The bald truth for Bob Jones about proposed police force budget increase

Labour Police Commissioner Bob Jones had to persuade a group of politicians from across the West Midlands not to veto his plans for a three per cent rise in the police precept on council tax.

Bob Jones

A political row over next year's West Midlands Police budget bore all the hallmarks of the proverbial two bald men fighting over a comb.

Labour Police Commissioner Bob Jones had to persuade a group of politicians from across the West Midlands not to veto his plans for a three per cent rise in the police precept on council tax.

Now that the Government has decided that the top council tax rise before a referendum is two per cent, this increase to the force’s budget seems doomed.

Bearing in mind the Government grant covers almost £500 million of the constabulary’s £560 million annual budget there is very little dependence on the council tax income anyway.

So the 643,000 West Midlands households are currently billed an average £102.43 a year for policing and Mr Jones wanted this to rise to £105.50 – which, although an inflation busting three per cent increase, amounts to about 6p a week he argued.

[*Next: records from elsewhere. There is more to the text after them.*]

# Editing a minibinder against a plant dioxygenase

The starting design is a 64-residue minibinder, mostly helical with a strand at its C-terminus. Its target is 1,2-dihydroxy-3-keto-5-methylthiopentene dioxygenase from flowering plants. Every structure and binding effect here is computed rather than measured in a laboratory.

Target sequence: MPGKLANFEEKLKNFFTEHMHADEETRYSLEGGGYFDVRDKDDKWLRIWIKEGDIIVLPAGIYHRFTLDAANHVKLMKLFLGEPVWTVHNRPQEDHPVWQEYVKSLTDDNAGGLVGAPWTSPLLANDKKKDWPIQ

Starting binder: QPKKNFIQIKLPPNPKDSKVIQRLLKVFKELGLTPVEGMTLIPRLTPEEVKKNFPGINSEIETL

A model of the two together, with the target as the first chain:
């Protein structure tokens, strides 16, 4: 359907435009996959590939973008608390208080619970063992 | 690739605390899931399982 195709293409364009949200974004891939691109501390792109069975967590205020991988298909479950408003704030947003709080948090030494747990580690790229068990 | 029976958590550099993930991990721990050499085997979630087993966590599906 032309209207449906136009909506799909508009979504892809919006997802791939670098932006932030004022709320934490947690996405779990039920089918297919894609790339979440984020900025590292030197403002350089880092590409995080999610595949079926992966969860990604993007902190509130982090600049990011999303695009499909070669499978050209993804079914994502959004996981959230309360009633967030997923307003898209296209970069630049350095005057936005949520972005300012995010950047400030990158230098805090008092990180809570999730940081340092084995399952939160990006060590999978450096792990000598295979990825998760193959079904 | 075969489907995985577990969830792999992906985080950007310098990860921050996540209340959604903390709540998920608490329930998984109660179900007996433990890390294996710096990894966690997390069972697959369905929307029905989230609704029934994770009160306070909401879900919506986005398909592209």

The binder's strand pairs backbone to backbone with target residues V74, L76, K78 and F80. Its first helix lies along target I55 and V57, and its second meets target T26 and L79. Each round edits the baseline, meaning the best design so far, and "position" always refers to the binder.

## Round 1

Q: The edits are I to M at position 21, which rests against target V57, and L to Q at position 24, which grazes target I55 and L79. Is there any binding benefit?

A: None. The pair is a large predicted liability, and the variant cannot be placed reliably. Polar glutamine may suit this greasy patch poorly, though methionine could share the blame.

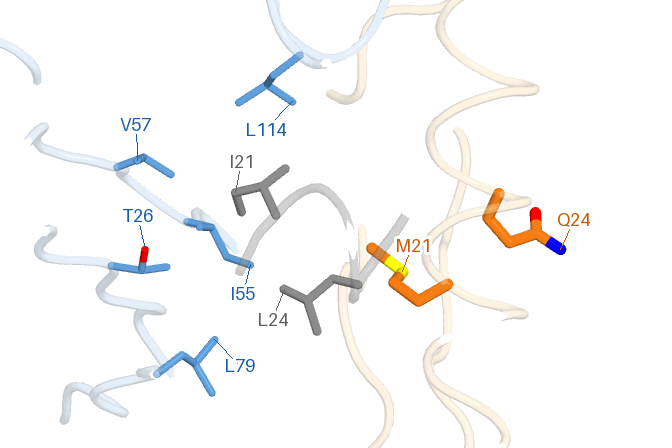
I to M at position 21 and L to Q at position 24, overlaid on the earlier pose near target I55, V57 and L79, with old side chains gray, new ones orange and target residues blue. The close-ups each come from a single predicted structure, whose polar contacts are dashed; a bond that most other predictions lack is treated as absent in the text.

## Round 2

But Conservative councillors on the crime panel, Birmingham’s Deirdre Alden and Solihull’s Ken Meeson argued that this would impact on ‘hard pressed families’ and the Commissioner should find the money elsewhere – perhaps in the reserves which the force treasurer had already admitted are ‘embarrassingly high’.

Coun Alden argued for a modest 1.5 per cent increase, so that’s 3p per week, and using £900,000 from the reserves to plug the gap.

Setting aside that it is rarely advised to use cash reserves to fund revenue spending, Bob pointed out the £150 million reserves are already earmarked for various things including redundancy and equal pay, capital spending, contingencies – such as riots – and that he plans to spend about £60 million on a recruitment and training drive. The money is clearing buring a hole in their collective pockets.